党国英:中国社会科学院农村发展研究所研究员,宏观室室主任;中国国际城市化发展战略研究委员会专家委员。
新近有消息披露,中央领导人主持了城市规划座谈会。会议传递的信息,是今后国家要更加重视城市规划、建造,克服目前存在的各种中国式的“城市病”,让中国城市体现人性化的特征。这令人鼓舞。我们的城市的确弊端很多,再不加以克服,我们要付的代价就会更大。
在我们城市的多种缺陷中,一个大问题让人不吐不快。我们的城市太冰冷了,太不亲切了,导致这毛病的原因之一,便是我们城市不通透,城市内部缺乏开放性;城市小区内部其实也有交流的障碍。

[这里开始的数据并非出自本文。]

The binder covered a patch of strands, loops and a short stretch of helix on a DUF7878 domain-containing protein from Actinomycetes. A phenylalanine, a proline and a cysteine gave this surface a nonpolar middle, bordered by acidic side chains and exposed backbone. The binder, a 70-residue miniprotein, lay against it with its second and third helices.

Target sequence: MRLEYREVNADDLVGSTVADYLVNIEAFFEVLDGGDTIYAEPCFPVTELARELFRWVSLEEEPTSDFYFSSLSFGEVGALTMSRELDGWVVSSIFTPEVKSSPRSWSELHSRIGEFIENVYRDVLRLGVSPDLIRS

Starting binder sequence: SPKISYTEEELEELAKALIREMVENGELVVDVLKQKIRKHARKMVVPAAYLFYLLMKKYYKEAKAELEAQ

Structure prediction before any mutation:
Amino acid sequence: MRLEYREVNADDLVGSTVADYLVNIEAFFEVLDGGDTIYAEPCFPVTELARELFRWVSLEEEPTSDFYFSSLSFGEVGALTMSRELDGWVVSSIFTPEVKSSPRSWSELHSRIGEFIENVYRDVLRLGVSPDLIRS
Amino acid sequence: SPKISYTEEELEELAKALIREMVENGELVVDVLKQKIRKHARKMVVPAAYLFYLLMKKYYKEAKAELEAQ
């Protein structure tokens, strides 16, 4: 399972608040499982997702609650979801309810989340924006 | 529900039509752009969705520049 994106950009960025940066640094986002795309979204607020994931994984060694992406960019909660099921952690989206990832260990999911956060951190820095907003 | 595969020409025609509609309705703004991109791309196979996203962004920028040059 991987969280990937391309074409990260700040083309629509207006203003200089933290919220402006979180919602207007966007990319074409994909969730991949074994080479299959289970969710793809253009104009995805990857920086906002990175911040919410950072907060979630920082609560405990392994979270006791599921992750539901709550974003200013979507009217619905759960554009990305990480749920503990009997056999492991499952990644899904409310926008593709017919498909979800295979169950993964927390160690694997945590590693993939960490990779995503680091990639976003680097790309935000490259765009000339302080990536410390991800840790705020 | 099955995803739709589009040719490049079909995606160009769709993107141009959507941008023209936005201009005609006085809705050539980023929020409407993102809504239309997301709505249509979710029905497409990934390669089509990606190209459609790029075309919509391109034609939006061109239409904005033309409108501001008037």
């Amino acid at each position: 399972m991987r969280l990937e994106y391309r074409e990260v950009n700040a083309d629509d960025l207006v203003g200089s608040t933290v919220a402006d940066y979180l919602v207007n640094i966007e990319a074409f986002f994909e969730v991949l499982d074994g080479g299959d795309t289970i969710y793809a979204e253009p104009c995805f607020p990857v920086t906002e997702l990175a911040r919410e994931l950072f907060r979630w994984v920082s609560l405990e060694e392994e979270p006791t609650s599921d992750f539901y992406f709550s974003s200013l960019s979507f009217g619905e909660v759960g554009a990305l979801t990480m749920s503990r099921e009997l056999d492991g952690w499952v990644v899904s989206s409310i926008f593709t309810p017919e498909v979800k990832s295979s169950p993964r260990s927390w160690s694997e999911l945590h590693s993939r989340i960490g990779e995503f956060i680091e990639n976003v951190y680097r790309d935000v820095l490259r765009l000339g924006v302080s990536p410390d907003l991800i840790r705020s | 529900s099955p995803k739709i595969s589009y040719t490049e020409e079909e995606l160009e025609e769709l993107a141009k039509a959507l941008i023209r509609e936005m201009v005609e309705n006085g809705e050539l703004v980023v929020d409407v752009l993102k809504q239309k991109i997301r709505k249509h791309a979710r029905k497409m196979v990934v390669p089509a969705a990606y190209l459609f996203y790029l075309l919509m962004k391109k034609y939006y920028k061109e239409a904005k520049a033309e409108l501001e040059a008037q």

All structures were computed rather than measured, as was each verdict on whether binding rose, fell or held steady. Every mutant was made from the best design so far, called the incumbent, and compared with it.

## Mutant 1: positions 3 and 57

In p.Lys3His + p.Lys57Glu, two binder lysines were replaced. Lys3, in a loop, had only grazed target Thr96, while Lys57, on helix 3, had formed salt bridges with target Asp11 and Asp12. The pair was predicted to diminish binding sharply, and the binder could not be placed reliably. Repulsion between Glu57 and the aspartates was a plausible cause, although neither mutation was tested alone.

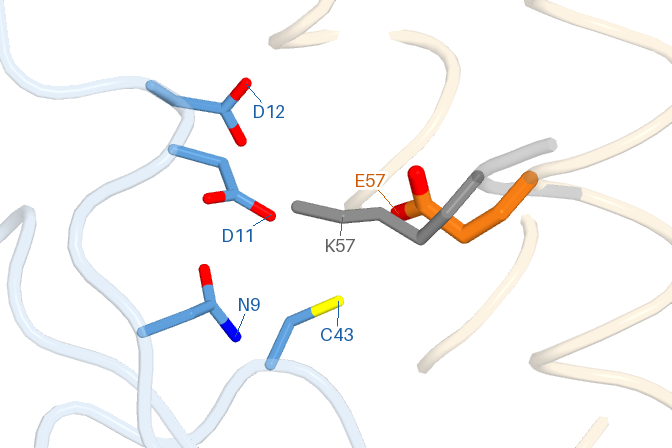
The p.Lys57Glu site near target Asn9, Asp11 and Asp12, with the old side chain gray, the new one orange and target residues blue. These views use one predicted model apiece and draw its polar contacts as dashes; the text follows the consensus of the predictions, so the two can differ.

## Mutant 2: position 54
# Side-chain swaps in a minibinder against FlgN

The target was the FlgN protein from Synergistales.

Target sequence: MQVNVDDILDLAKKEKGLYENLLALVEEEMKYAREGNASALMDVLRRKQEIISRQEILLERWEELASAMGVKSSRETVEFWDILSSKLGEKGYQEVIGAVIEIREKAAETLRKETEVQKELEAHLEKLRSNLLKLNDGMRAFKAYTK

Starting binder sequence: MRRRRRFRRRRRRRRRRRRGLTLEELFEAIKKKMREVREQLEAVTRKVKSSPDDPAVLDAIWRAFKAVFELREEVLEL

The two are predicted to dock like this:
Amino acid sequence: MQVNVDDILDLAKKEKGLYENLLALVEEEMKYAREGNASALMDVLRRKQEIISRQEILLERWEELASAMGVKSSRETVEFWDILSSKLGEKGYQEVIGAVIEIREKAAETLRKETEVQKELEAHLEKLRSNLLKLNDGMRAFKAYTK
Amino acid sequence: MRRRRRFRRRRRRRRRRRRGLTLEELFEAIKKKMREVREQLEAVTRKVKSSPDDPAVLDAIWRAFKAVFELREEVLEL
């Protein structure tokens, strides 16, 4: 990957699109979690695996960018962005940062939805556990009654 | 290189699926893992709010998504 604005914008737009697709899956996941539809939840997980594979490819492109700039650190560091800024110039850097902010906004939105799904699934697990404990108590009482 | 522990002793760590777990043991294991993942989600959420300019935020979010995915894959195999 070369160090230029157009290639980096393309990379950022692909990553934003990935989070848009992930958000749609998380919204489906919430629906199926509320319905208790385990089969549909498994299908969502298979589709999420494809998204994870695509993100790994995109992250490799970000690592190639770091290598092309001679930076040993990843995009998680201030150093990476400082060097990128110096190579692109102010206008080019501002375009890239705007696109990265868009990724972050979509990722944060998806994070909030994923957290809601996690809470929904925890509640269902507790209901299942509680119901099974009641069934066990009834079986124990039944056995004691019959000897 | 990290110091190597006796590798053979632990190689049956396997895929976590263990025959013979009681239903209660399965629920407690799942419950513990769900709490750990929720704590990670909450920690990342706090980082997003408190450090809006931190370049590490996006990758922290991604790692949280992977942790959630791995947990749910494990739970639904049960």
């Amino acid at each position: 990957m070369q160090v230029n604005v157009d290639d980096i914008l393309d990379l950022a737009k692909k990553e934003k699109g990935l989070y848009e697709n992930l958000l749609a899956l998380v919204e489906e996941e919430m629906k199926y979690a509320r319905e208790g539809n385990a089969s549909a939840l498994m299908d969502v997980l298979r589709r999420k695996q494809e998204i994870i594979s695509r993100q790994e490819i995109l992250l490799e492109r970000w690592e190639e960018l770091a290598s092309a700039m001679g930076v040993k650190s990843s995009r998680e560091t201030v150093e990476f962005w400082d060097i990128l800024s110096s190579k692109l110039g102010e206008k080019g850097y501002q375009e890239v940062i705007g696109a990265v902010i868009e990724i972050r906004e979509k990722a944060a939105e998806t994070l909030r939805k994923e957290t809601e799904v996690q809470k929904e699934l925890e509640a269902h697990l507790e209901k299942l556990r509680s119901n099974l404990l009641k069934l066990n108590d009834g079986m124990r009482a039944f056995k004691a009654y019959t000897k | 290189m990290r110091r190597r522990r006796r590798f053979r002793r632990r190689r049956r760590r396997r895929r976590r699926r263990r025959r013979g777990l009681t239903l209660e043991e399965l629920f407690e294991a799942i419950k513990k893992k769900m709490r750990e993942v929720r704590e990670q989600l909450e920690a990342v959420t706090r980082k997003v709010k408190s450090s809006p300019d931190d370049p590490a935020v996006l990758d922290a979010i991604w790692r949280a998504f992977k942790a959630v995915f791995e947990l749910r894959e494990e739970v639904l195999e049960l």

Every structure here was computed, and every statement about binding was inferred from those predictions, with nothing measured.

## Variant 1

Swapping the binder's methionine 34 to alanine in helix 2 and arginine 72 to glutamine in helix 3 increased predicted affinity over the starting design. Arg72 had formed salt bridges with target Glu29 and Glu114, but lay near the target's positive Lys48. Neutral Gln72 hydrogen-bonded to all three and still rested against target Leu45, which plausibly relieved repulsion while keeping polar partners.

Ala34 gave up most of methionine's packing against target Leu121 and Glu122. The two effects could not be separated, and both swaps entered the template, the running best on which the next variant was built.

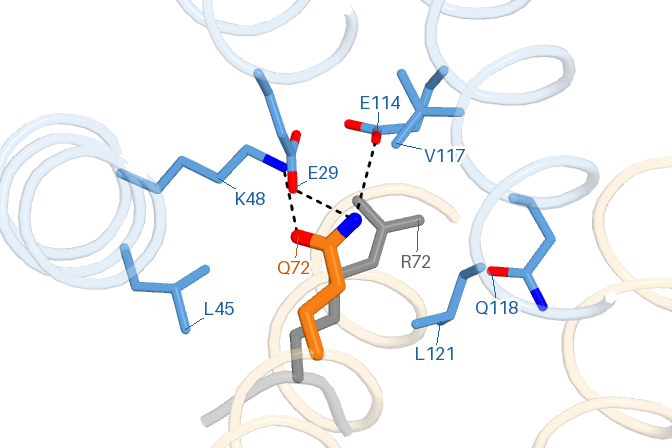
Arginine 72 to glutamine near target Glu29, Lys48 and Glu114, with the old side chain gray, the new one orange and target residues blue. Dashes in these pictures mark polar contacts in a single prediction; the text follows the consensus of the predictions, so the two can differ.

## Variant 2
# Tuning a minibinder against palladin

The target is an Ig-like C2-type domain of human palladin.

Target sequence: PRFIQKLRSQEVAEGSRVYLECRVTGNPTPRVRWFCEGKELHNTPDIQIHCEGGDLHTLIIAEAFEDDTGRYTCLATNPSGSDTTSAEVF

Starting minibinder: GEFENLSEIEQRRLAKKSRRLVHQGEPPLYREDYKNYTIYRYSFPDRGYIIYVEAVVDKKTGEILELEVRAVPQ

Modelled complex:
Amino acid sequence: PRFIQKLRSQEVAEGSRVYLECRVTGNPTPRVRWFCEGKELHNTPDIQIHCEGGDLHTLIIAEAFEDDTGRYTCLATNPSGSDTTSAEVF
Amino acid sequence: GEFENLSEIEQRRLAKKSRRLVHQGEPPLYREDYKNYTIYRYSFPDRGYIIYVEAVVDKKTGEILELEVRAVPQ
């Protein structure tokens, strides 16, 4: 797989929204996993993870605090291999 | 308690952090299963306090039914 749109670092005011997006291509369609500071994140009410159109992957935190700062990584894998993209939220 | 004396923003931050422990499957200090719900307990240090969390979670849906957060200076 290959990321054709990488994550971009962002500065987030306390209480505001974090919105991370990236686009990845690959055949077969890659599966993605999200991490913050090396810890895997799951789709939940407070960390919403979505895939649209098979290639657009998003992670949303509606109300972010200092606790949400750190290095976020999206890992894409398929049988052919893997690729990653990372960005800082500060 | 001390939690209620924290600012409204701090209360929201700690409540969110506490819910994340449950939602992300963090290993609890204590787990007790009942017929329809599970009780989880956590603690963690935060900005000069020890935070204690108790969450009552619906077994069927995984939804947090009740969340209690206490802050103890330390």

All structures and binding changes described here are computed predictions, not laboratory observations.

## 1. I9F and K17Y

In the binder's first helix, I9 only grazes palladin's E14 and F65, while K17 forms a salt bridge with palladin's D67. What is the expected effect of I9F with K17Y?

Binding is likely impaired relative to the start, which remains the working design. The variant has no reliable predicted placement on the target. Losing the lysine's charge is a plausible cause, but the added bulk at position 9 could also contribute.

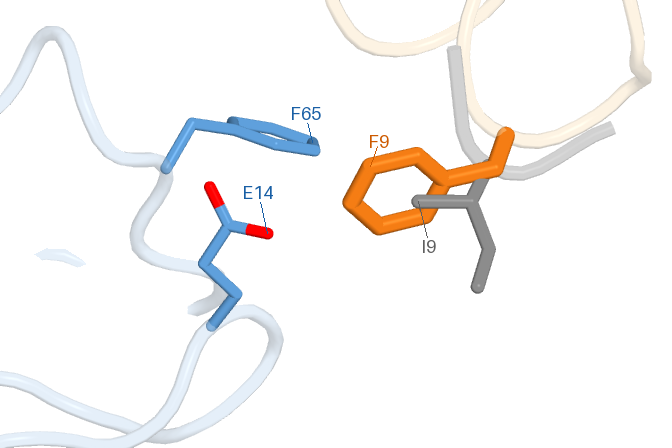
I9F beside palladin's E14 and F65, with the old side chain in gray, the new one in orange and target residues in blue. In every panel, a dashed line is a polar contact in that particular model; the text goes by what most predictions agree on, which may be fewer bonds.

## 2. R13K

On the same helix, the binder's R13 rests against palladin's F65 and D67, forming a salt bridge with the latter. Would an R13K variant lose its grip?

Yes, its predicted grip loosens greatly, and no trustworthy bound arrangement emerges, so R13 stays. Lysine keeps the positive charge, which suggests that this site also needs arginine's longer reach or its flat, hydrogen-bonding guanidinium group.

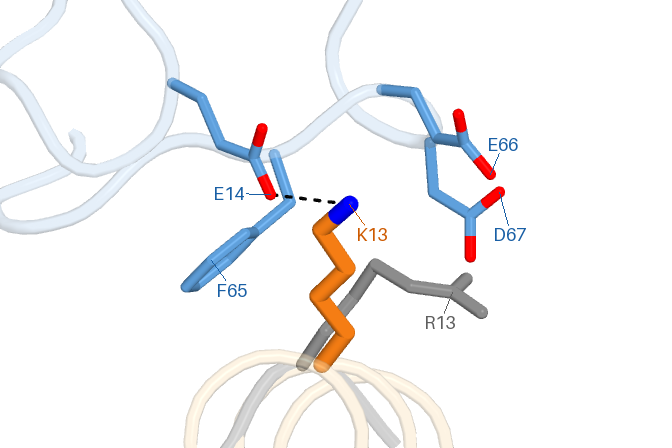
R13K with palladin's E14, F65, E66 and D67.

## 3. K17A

城市内部区域足够的开放性,是城市魅力形成的重要条件。城市不应该是由一个个“土围子”构成。变化,是城市的重要特征,而促成变化的要素包括了人的阶层流动、城乡风景和物资流动、以及人在街道的活动、还有生活场景转换的可能等等。而流动性增加的前提是足够的开放度,在此,我们不得不对各种“大盘”表示质疑,即便是竭力完善配套的情况下,那也肯定不是真实的城市生活。
我们不希望中国是一个“围墙社会”。把建筑物,把社区,甚至把村庄用大墙围起来,是中国的“特色”,但中国特色不美好。在伦敦,从唐宁街5号首相府到白金汉宫之间有一片园林地带,估计和北京的中南海加北海公园一般大小。这片地方没有围墙,唐宁街5号也没有围墙。白金汉宫是有围墙的;围墙大概是一种旧时代王权的象征。但白金汉宫的围墙只是局限在王室建筑的四周,范围并不很大,且有一些金属栏杆,不妨碍游人观赏里边的大体景观。王宫的仪仗队在宫外也有活动,可满足游人的观赏需要。因为王宫的包围和守护并不是戒备森严,所以不时有窃贼或好事之徒溜进王宫的消息见诸报端。对于英国王宫很显自律精神的围墙,似乎让英国人满意,没有听说什么人或什么团体要求拆除这围墙。但我相信,如果唐宁街5号也给自己添加一堵围墙,十有八九不会成功。这里有英国人很微妙的“建筑政治”:那片园林不能圈起来,首相府也不能圈起来,因为那涉及到了公共利益。但王宫可以圈起来,因为它大体象征了人们对旧时代的回忆。允许王室成员们在围墙里生活,还因为王室成员们的行为不仅受英国法律的约束,而且他们大体还有比较强的自律精神。唐宁街5号拿什么做交换,让英国人同意他们圈起一堵围墙?好像拿不出什么来。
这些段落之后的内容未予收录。